Una inversión que vale cada peso
Conseguir la Eternal Collection —que incluye Reaper of Souls y el paquete del Nigromante— me salió en unos 430 pesos mexicanos gracias a una rebaja en la tienda digital. Fue un movimiento estratégico, especialmente porque mi clase favorita, el Nigromante, me ha dejado un sabor agridulce en la entrega más reciente tras los cambios en sus árboles de habilidades. Regresar a la versión de Diablo III fue como reencontrarme con un viejo amigo que sabe exactamente qué es lo que me gusta.
Completar la campaña me tomó unas 12 o 13 horas. Sí, un ritmo tranquilo, pero necesario para saborear la narrativa. Incluso tuve que subir la dificultad a ‘Tormento’ porque, admitámoslo, matar a Belial en menos de un minuto no tiene gracia. Necesitaba que el juego me exigiera, que me pusiera contra las cuerdas.
¿Qué es lo que realmente hace que el corazón de la saga lata?
Aquí es donde en Tantita Tinta nos ponemos serios. Después de este viaje, mi mente se quedó clavada en las cinemáticas. El enfrentamiento entre Imperius y Diablo, y todo el arco de los Altos Cielos, es sencillamente arte. Es ahí donde entiendo por qué hay sectores de la comunidad que no quieren ver Diablo IV ni en pintura.
La crítica es clara: la esencia de esta saga siempre han sido sus historias épicas y la sensación de estar en una guerra eterna. Siento que Blizzard ha perdido un poco el norte, priorizando temporadas con contenido efímero y una tienda de skins que te cuesta un ojo de la cara, en lugar de profundizar en lo que realmente hace que nos encariñemos con el universo del juego.
- Historia inmersiva: La narrativa de Diablo III se siente con más alma.
- El Nigromante: Sigo prefiriendo la jugabilidad de esta entrega clásica.

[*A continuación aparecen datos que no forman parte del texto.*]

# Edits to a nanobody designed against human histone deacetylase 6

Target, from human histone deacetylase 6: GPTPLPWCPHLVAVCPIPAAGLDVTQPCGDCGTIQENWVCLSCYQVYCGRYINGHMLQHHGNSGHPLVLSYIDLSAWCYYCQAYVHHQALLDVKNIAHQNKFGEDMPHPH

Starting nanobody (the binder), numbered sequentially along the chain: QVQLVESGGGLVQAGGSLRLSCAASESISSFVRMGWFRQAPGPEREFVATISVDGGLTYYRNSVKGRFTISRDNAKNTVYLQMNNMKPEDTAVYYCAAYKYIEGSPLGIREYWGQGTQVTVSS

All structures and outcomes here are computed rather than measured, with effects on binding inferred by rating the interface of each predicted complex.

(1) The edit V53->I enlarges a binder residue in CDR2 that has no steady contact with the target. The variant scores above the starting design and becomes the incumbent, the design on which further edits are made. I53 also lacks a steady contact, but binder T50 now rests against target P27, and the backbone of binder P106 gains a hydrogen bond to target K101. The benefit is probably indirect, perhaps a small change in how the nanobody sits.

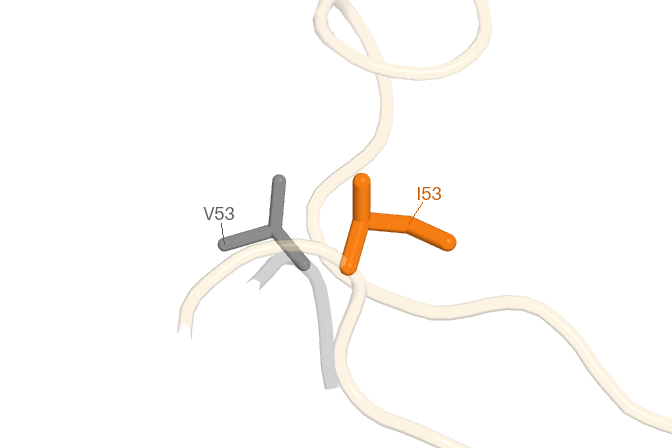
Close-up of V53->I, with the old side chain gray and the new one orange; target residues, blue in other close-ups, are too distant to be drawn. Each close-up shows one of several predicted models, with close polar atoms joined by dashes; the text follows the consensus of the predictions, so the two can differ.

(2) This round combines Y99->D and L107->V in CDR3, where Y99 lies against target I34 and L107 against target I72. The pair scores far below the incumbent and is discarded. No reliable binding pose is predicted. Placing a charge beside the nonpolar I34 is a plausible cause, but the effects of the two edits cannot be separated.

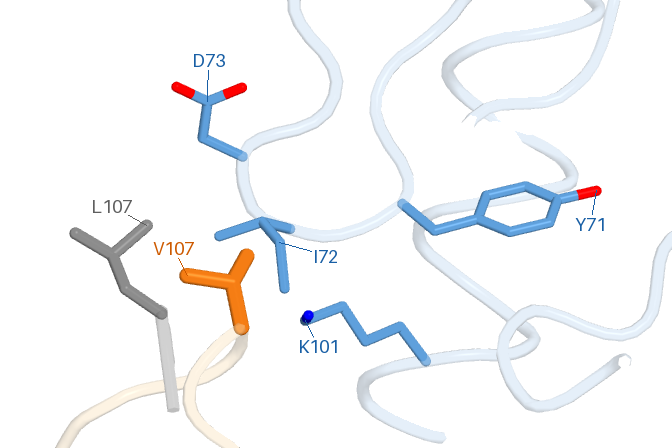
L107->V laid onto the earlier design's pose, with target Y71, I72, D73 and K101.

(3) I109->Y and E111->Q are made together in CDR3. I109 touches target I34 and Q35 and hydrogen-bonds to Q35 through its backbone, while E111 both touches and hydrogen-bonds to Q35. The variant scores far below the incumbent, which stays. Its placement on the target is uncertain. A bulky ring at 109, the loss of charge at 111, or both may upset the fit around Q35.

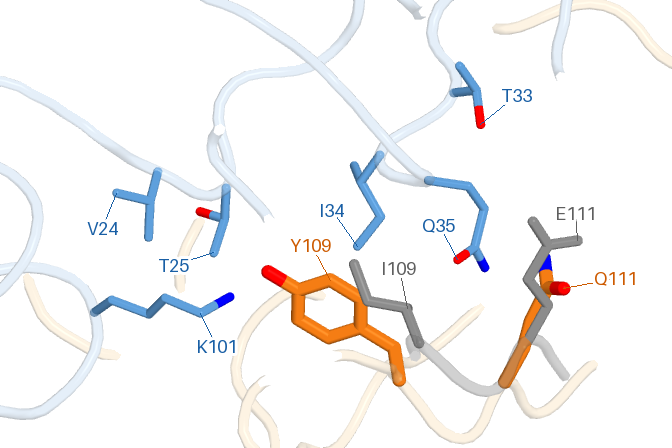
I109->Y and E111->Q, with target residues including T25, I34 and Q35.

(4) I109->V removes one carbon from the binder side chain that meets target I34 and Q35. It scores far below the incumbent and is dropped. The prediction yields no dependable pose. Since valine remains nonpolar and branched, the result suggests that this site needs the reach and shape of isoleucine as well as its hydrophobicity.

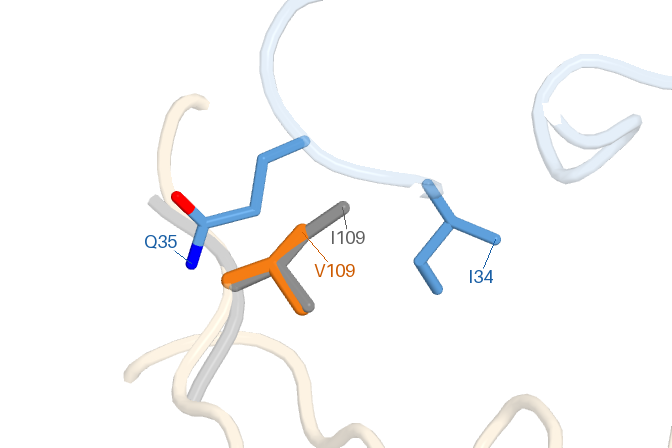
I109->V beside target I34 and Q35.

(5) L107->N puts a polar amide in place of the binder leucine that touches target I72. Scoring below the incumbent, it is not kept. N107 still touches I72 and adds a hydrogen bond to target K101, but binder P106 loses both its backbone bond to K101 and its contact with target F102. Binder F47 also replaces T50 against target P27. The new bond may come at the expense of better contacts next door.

- Producción: Las cinemáticas siguen siendo el estándar de oro de la industria.
No me malentiendan, no estoy aquí para lanzar un retroanalisis técnico del endgame. Simplemente quería compartirles esta reflexión: para nosotros en Tantita Tinta, los videojuegos son experiencias, no solo listas de tareas o pases de batalla. Si Blizzard logra reconectar con ese enfoque narrativo que nos voló la cabeza hace más de una década, no solo tendrán mi cartera, tendrán mi alma (y la de muchos otros jugadores) de vuelta.
¿Y ustedes qué opinan? ¿Son de los que defienden a capa y espada lo nuevo o creen que, como yo, nos hemos perdido en el camino de la optimización y las microtransacciones?